Growing up in Pittsburgh, Mark Cuban’s parents wanted him to learn a trade so he’d have something to fall back on. So the guy — who is now worth $2.5 billion — got a job working for a carpenter laying carpet and quickly learned he was absolutely horrible at it.
He was so terrible at his next endeavor as a short-order cook that he couldn’t tell if the food was done right unless he tried it, so he always cut off tiny pieces to sample.
And then there was the time that he was a waiter in a nice restaurant and could never open the wine bottles without getting cork in the wine.
“It was just horrible,” he says. “I was like, ‘Why aren’t you scheduling me more hours?’ [They said], ‘You can’t do this worth a damn, Mark.’”
But through all of these early experiences, he learned that it’s OK to not be good at everything.
“I’ve learned that it doesn’t matter how many times you failed,” Cuban says. “You only have to be right once. I tried to sell powdered milk. I was an idiot lots of times, and I learned from them all.”
He applied lessons learned in his failures as he started Broadcast.com, an audio and video portal, which he later sold to Yahoo for $5.7 billion in stock. His failures also helped him succeed when he bought and turned around the Dallas Mavericks NBA franchise and co-founded HDNet, an all high-definition television network. And these are just a few of his successful ventures that have landed him at No. 144 on the Forbes 400 Richest Americans and No. 400 on the World Billionaires lists as well as a guest venture capitalist “shark” on ABC’s “Shark Tank” reality TV show.
“I don’t care if you’re working a counter at McDonald’s or as a bartender like I did or as a doorman like I did, when it fails, whatever it may be, you’re going to learn,” he says. “You’ve got to take that positive orientation to it and develop your skills.”
Cuban has refined many skills over the years as he’s built his businesses, and he’s learned a lot. But in particular, he’s learned how to look at opportunities, how to know himself and how to be ruthlessly focused.

Look at opportunities

If someone wants to pitch Cuban an idea, he’s open to it, but he’s not going to take a meeting for it. Instead, he wants to keep the details short, sweet and to the point.
“What I tell people is, ‘Anything you’re going to tell me in a meeting or a sales pitch, put it in an e-mail, and I’ll read it, and you know, give me as much technical information or business details as you can,’ because that takes all the personality out of it,” he says. “It lets me deal with just the facts or the details, and once I have a feel for the details, then we can deal with the personalities and the people involved.”
Cuban can quickly — often within seconds — recognize if a pitch is something he’s interested in or not. He starts with whether it’s an industry he wants to be in.

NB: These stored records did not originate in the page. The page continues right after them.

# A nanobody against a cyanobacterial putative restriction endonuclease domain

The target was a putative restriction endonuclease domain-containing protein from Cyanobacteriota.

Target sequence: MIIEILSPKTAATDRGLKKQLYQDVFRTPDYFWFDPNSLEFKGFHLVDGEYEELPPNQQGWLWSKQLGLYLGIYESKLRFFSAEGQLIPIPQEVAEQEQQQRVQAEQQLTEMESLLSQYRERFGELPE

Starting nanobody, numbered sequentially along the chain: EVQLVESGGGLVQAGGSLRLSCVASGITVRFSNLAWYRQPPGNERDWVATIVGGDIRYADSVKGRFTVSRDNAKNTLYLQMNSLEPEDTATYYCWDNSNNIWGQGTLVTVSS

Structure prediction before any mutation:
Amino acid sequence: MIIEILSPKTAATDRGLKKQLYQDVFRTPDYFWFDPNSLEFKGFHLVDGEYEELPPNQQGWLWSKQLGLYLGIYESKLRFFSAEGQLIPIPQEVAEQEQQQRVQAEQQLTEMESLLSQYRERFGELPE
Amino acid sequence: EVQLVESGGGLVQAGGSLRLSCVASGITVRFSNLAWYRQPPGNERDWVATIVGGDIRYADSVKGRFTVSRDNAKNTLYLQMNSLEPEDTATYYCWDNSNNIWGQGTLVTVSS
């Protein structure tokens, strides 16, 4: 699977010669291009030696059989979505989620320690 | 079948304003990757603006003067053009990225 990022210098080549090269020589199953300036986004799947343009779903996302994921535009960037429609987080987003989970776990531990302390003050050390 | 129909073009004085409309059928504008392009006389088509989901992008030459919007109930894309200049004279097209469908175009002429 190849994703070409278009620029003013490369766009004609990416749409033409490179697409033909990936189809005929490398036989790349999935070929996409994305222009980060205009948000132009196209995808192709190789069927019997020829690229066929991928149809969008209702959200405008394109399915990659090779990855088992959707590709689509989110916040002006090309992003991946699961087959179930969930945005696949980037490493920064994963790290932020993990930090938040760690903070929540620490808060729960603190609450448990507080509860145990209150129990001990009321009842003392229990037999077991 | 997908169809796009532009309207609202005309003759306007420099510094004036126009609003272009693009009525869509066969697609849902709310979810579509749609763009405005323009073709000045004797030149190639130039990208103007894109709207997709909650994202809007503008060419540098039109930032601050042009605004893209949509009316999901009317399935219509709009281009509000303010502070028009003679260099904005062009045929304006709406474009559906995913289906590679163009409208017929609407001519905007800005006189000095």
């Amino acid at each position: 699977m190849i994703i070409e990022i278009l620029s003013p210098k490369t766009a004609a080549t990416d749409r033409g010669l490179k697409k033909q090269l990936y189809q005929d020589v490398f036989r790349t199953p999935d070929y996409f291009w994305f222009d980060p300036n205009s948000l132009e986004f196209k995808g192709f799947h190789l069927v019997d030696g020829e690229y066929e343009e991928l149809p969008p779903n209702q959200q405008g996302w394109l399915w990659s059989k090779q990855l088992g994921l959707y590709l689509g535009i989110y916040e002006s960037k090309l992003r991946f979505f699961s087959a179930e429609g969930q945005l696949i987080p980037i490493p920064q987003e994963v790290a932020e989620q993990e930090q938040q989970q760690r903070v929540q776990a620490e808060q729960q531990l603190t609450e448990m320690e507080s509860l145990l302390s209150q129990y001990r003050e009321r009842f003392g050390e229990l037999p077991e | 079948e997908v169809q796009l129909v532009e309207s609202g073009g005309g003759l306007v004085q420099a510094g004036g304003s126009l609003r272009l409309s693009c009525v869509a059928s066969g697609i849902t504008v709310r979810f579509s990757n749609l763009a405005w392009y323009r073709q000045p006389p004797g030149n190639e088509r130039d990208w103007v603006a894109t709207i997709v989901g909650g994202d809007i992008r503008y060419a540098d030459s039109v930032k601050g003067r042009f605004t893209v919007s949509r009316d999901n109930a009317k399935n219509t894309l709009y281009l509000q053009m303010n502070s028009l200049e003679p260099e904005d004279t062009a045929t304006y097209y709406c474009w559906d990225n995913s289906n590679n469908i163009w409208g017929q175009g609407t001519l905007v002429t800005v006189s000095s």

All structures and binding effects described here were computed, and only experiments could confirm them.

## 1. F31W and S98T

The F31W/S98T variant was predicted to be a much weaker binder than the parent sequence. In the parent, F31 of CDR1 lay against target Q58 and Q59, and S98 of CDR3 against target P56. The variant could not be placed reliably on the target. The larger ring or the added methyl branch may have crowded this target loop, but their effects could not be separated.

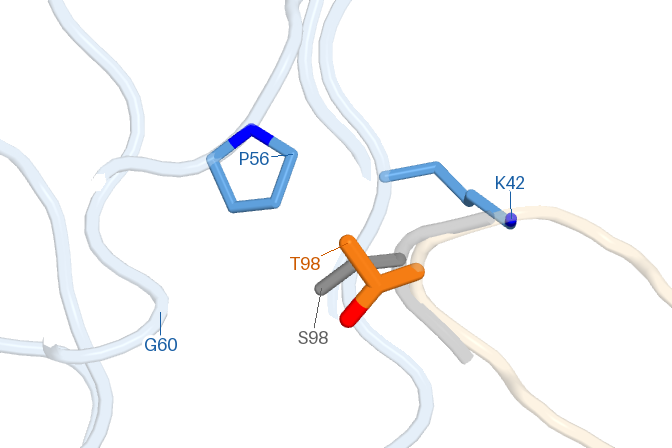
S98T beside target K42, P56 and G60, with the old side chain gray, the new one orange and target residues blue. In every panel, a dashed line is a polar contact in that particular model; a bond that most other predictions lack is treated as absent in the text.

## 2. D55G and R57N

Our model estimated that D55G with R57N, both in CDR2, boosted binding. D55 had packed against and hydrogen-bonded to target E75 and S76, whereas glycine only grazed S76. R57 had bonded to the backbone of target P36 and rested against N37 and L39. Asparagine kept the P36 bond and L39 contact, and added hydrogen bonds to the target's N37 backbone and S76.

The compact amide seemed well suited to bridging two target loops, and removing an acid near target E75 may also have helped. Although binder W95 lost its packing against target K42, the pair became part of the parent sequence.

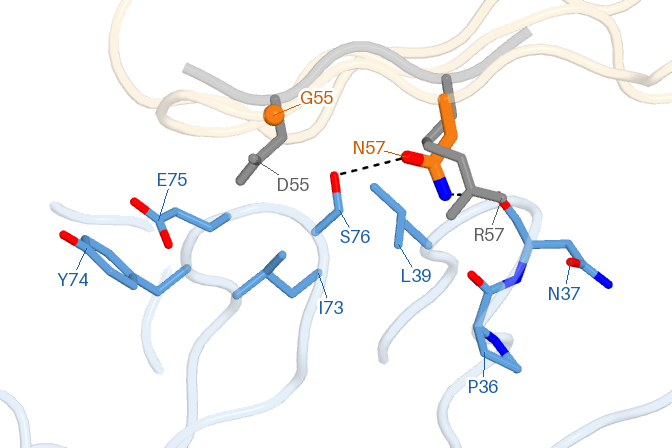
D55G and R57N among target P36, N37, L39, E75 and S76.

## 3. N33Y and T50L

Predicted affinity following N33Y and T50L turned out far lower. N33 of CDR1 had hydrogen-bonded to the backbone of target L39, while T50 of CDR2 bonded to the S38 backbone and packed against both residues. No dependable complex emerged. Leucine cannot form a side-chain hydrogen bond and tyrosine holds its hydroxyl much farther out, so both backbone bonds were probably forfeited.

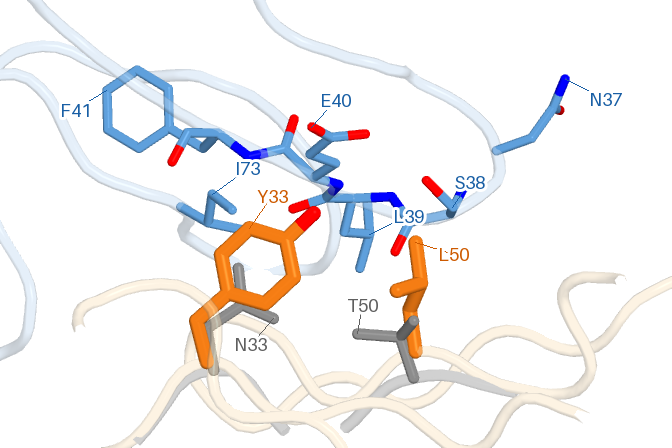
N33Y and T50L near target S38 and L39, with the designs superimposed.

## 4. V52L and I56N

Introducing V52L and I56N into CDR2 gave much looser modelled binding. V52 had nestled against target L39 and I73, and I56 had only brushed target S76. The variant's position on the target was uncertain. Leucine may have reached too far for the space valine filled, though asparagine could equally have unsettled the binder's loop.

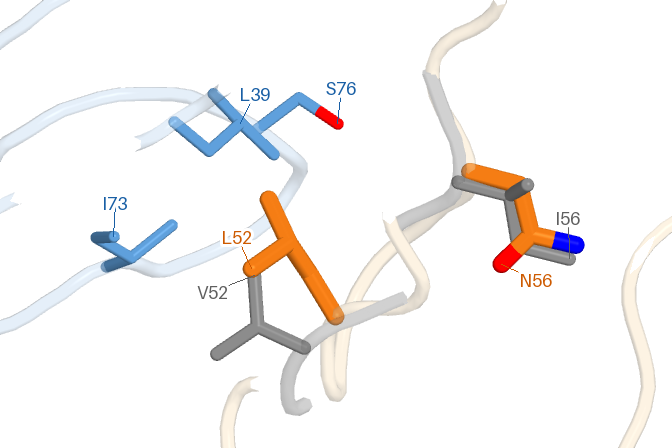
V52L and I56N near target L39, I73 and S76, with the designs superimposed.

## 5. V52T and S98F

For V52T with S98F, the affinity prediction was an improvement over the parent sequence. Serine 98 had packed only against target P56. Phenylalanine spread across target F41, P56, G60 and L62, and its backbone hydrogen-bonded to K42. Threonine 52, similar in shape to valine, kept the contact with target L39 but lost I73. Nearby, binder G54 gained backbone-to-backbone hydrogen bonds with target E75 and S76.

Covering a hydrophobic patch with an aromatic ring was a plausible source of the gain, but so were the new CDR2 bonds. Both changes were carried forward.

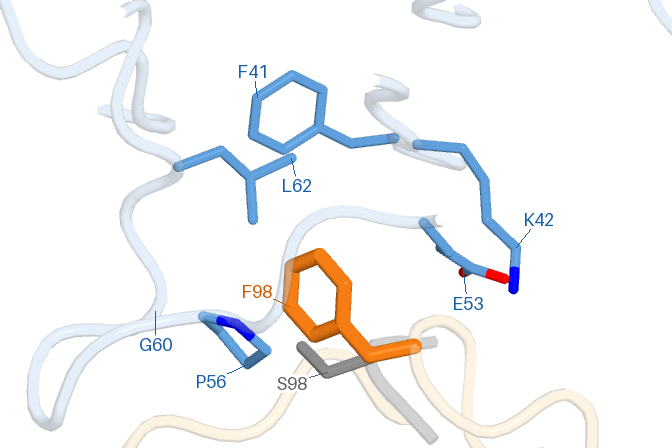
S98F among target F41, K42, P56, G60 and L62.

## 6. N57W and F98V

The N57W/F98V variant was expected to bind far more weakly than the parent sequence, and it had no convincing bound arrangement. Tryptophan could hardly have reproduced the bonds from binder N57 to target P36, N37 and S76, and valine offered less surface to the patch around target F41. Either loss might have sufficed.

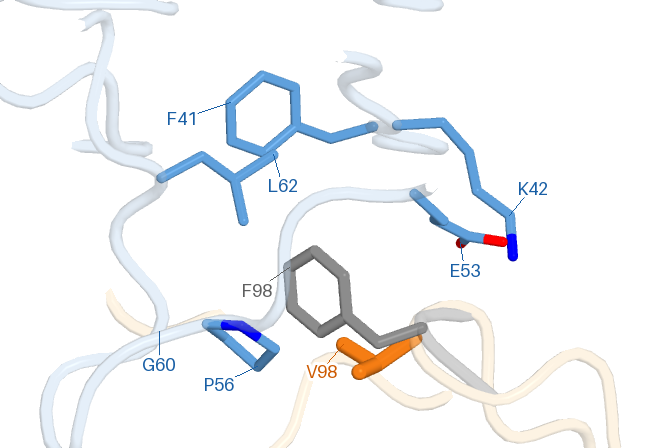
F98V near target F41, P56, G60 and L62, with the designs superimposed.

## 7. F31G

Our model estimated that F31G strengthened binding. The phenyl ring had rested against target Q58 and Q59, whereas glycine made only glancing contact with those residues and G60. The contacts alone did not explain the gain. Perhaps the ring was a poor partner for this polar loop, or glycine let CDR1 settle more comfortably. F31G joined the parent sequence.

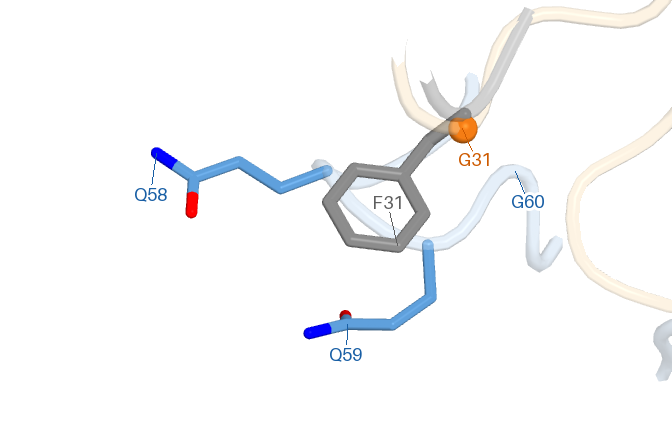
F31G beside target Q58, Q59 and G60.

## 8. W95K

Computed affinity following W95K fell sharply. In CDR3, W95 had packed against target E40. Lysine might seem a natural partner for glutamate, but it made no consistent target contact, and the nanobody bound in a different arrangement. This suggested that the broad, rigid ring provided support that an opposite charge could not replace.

He knows he wants to steer clear of websites driven by advertising, he’s not interested in being part of the next cool fashion trend, and it’s safe to say that his early experiences in the restaurant industry are just one reason he doesn’t want to open a restaurant of his own. Instead, he tends to stick to technology and play to his own strengths.
He says that just looking at the industry is about 90 percent of it. Beyond that, he looks for any red flags.
“The more people try to sell you on the size of a market, that’s usually a first red flag,” Cuban says. “If someone says, ‘This is a billion-dollar market, and all we’ve got to do is get one-half of 1 percent, and we’ll be making X, Y, Z,’ that’s someone usually selling themselves.”
Another red flag is if someone also says that the company is going to be better than an established player — like someone saying the company is going to be a better Facebook than Facebook. Also, he looks at how people react when he brings up competitors. If they start saying what those folks can’t do instead of talking about what gives this opportunity a unique competitive advantage, that’s a good indicator to him, as well.